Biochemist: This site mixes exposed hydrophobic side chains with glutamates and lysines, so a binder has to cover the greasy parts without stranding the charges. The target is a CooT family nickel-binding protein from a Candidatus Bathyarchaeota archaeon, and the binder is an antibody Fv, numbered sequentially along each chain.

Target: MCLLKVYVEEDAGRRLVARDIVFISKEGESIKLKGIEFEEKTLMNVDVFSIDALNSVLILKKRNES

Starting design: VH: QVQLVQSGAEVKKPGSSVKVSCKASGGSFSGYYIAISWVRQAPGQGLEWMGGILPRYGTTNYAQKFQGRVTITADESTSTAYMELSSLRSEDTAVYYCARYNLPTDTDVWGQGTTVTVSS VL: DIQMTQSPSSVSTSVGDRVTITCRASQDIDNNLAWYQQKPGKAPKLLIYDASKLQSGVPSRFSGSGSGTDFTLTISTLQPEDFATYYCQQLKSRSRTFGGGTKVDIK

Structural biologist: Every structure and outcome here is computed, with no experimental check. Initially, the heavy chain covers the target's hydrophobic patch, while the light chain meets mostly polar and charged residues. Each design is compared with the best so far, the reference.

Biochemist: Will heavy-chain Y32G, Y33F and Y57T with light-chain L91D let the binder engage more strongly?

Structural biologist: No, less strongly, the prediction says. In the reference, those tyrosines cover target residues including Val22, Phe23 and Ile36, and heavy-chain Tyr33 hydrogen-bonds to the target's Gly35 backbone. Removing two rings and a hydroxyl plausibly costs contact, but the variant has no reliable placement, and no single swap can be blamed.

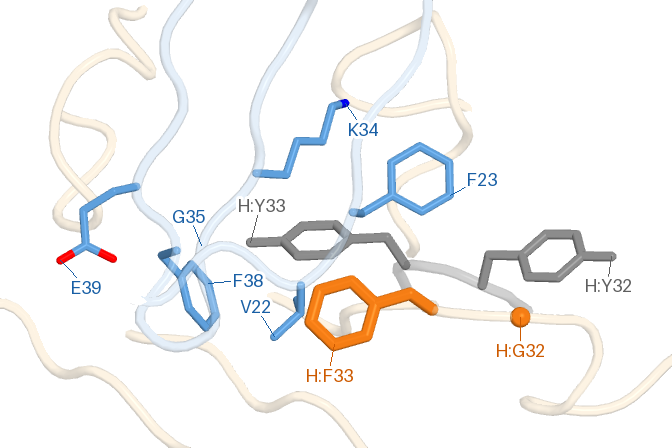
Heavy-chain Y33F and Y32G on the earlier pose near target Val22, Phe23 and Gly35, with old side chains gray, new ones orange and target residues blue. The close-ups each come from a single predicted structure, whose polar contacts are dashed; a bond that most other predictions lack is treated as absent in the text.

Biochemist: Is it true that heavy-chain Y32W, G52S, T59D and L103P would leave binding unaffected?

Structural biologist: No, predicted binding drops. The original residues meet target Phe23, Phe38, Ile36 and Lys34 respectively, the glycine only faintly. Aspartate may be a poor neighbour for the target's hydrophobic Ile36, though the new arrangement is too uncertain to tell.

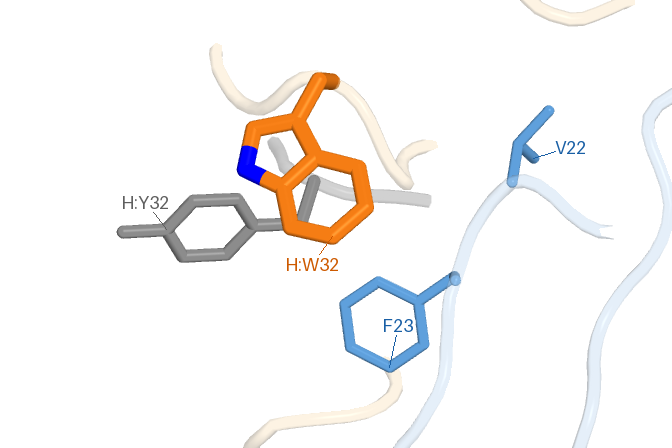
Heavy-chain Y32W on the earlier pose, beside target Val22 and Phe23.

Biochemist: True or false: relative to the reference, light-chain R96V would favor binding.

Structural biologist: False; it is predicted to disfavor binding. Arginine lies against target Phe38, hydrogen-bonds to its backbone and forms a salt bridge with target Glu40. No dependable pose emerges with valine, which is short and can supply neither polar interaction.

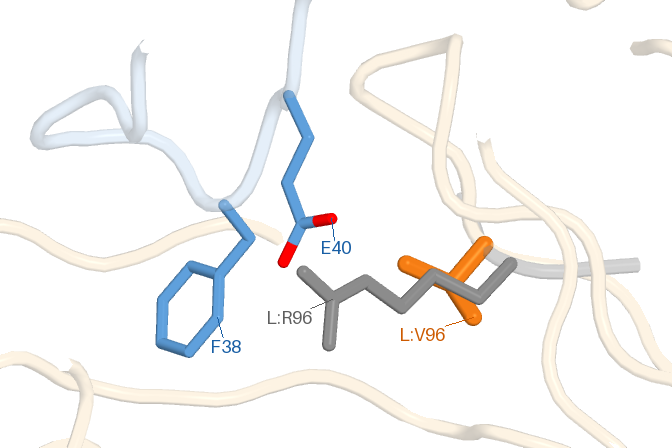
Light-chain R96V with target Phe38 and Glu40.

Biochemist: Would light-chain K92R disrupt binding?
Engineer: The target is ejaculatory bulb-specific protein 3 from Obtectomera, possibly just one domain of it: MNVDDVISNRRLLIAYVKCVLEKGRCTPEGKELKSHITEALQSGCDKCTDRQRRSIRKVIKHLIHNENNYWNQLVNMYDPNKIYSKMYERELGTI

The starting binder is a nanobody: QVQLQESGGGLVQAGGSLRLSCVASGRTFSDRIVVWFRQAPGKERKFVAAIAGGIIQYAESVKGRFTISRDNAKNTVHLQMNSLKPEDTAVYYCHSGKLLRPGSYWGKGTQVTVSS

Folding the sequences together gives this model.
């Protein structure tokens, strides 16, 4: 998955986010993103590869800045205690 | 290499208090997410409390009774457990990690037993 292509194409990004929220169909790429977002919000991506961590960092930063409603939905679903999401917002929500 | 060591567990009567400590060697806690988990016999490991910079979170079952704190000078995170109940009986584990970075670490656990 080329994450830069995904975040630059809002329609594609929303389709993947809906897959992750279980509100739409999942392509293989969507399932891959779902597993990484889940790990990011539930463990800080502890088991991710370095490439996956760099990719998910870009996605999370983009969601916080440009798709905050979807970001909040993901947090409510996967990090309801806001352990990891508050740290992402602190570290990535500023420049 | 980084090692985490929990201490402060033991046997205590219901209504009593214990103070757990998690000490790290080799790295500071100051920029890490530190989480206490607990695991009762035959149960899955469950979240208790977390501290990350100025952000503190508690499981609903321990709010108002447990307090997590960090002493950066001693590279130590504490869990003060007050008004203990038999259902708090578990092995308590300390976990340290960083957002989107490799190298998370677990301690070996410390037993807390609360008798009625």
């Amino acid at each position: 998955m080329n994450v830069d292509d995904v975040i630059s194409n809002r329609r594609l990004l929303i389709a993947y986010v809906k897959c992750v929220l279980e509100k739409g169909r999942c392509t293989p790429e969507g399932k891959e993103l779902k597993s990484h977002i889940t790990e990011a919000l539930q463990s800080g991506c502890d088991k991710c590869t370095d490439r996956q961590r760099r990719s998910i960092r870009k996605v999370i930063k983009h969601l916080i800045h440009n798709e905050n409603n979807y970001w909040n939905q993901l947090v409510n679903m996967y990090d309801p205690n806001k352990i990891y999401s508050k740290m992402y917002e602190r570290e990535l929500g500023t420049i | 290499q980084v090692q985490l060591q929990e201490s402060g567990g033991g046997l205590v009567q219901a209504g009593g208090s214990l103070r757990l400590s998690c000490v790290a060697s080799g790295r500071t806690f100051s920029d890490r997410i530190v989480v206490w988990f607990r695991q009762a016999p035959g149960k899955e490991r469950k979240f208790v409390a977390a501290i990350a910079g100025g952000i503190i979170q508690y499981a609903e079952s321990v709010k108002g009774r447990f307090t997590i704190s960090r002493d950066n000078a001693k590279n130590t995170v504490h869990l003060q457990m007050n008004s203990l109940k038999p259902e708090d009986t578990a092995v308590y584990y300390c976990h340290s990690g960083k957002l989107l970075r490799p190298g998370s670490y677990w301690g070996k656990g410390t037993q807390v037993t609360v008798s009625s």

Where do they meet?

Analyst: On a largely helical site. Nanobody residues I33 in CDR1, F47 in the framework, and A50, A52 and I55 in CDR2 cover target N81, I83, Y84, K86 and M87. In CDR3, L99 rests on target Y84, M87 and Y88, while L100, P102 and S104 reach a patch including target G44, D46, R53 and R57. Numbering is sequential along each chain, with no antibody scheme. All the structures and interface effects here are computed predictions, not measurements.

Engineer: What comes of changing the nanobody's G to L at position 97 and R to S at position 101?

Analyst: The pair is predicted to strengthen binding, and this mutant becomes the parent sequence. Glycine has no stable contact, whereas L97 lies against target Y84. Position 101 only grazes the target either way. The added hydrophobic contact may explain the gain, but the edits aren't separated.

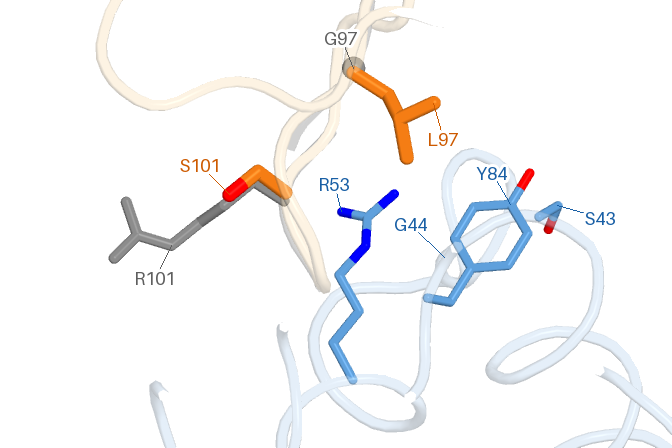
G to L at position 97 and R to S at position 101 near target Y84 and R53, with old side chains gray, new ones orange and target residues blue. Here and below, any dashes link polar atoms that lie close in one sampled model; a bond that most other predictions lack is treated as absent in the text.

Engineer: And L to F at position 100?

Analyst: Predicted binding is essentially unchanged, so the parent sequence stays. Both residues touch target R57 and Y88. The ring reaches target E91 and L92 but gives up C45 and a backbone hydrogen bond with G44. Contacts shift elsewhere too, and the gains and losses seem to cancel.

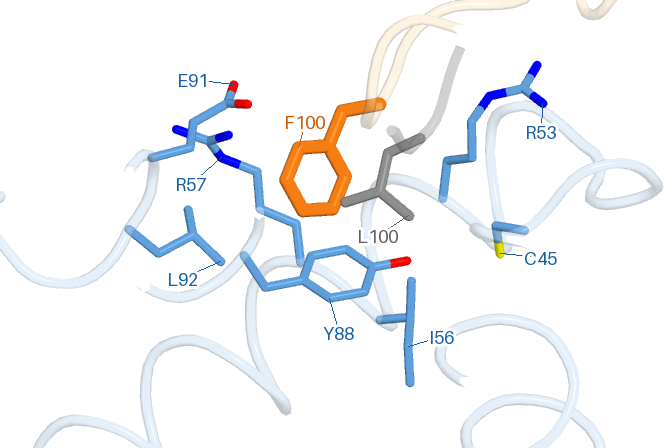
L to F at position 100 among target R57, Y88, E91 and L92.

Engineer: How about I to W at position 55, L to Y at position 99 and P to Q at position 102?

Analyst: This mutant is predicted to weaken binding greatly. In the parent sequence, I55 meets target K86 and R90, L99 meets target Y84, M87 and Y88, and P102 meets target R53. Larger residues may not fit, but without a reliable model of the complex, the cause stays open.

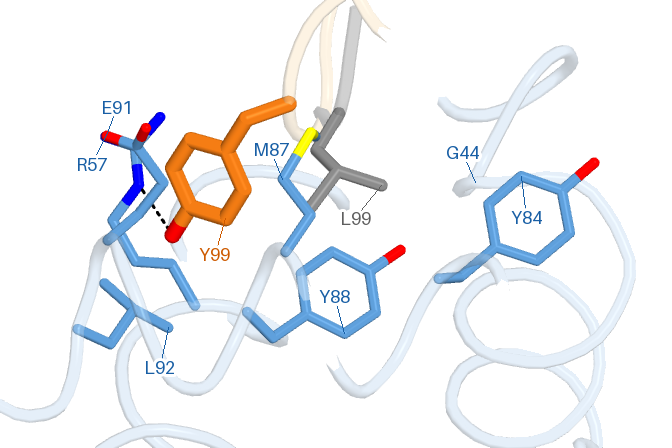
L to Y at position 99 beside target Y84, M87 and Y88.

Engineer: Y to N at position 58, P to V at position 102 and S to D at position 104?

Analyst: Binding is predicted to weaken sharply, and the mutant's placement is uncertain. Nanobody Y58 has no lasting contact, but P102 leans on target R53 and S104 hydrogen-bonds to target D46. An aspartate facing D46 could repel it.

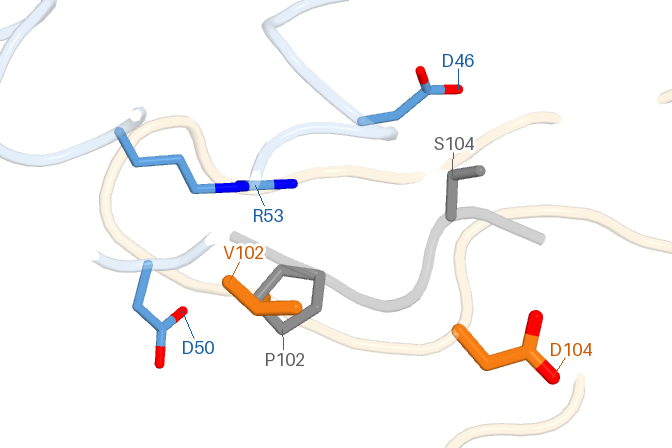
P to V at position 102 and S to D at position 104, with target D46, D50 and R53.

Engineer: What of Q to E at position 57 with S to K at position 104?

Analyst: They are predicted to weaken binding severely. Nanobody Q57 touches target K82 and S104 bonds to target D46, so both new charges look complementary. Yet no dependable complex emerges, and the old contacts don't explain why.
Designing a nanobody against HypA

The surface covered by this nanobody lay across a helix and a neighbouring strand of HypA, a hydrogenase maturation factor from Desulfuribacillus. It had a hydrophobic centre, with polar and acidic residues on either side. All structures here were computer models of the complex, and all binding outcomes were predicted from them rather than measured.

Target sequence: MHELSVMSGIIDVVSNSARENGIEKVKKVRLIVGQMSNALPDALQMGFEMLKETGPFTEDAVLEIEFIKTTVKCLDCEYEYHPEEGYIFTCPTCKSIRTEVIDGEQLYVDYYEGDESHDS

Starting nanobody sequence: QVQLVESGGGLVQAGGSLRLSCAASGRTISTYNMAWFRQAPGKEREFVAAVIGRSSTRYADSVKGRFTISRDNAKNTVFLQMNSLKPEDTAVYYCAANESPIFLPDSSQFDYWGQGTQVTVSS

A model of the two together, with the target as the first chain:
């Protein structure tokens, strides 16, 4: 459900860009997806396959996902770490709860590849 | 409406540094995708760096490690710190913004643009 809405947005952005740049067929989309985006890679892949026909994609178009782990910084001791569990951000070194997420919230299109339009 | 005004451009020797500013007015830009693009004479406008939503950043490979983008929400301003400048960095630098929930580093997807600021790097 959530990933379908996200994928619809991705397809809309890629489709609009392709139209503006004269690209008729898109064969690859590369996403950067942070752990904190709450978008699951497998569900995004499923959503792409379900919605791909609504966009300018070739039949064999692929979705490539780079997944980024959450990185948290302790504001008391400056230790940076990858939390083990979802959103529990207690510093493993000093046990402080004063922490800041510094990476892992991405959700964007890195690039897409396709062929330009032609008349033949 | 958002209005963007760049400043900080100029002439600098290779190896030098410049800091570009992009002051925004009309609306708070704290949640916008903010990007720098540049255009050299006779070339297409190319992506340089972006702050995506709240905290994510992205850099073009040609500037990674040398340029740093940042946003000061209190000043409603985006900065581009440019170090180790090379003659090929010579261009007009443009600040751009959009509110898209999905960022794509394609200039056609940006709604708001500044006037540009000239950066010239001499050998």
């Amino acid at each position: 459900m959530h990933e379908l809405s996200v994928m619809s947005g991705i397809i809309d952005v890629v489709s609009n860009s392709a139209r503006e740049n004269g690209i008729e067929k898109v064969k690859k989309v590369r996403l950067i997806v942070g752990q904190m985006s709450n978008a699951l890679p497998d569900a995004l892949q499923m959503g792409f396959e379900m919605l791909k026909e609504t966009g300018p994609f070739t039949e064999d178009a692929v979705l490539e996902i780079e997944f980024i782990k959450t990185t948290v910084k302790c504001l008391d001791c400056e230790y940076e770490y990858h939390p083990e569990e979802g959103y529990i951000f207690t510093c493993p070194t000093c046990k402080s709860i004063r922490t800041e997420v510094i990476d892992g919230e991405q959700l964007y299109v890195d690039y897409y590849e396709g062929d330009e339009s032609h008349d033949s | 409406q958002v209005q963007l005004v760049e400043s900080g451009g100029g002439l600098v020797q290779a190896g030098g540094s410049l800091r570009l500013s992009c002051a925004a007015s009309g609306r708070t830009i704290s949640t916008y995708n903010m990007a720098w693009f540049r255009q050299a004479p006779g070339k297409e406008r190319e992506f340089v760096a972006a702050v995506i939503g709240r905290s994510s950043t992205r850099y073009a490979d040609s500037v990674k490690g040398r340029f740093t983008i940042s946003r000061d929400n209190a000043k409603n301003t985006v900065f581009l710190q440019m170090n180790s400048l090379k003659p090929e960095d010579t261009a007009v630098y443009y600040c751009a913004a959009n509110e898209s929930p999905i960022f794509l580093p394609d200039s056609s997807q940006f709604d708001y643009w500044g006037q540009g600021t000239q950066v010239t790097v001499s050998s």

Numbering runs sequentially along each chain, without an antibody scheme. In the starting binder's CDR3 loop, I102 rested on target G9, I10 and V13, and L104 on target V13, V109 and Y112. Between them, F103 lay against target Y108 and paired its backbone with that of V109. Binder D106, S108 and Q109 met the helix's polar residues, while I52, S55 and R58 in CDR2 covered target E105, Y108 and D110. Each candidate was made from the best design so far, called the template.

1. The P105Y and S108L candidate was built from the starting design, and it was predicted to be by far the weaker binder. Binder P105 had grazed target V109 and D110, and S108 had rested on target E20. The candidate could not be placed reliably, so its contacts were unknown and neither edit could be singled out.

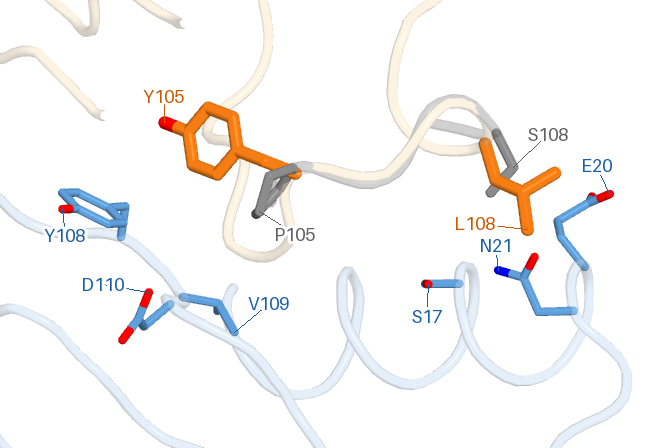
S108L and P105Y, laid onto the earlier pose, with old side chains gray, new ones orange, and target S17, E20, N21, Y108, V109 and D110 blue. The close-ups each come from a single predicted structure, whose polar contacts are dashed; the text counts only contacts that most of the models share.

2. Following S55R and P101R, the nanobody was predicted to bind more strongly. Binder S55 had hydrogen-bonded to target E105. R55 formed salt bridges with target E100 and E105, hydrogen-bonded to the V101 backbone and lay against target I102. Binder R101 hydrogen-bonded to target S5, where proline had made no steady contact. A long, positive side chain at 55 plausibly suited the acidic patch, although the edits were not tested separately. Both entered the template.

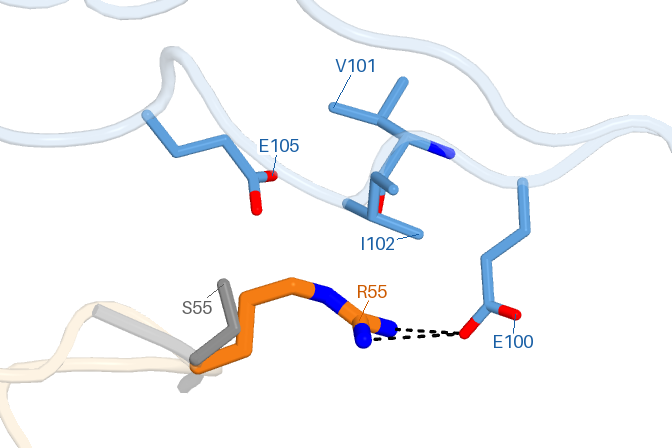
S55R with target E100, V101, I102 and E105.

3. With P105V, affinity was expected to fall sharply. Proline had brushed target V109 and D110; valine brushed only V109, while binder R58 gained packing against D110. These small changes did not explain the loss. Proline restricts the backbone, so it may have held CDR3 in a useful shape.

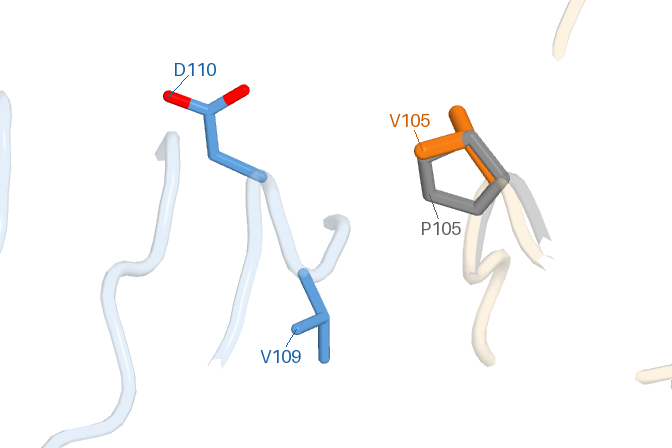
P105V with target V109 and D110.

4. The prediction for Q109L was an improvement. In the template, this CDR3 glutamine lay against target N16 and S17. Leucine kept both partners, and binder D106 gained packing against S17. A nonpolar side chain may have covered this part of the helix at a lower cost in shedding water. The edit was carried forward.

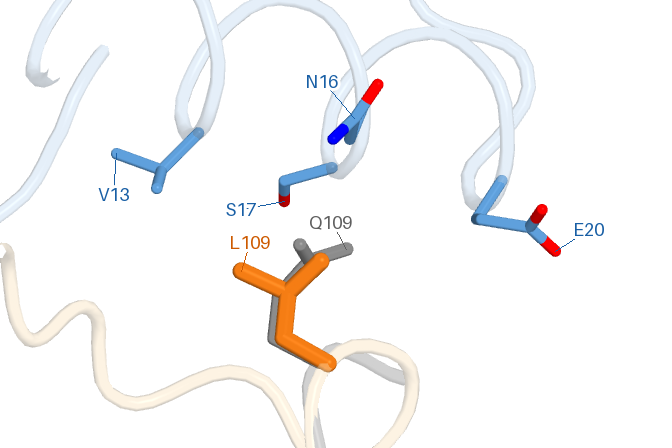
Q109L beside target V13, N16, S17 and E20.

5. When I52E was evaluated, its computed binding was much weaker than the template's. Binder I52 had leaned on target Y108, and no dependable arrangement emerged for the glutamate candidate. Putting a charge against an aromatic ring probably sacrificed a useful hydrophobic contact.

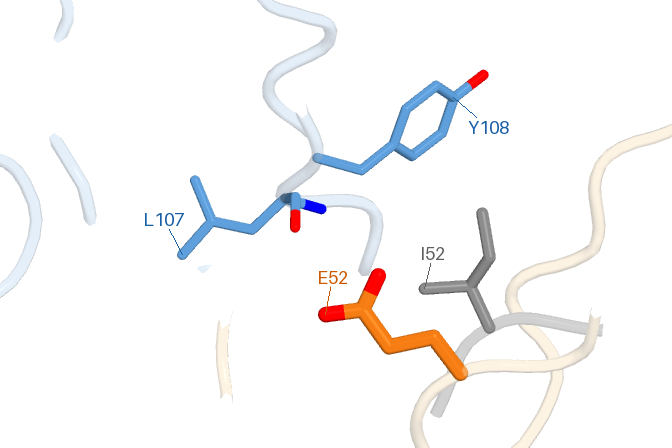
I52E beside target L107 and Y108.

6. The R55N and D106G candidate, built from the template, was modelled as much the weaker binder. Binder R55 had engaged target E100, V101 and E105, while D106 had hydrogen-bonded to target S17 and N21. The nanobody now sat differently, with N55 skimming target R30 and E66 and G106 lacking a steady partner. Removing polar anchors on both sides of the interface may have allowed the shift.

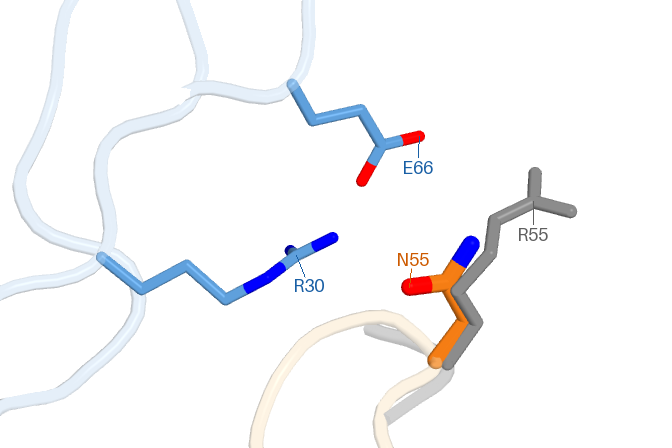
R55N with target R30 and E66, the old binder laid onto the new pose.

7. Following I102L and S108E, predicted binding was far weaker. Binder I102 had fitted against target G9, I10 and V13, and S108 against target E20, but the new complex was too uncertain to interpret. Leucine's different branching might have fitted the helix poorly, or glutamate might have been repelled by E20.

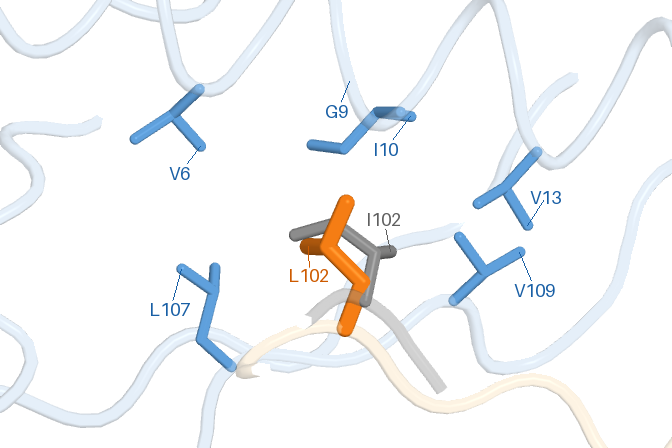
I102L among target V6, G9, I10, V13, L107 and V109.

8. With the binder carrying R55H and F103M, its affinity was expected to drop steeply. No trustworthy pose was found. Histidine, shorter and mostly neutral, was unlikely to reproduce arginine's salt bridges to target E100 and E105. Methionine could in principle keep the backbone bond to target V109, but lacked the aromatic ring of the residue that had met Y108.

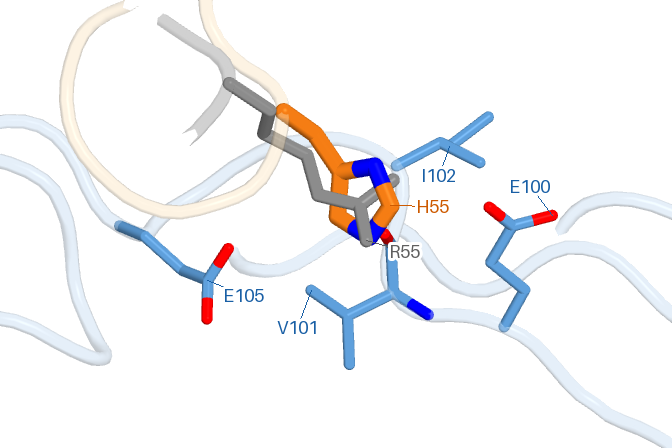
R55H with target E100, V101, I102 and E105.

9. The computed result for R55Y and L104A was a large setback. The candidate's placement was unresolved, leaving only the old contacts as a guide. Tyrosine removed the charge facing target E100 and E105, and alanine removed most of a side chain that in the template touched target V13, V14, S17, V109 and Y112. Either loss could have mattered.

**Work item:** Once you have counted every line above that contains the string "other", give that number and nothing more.

**Answer to the problem:** 2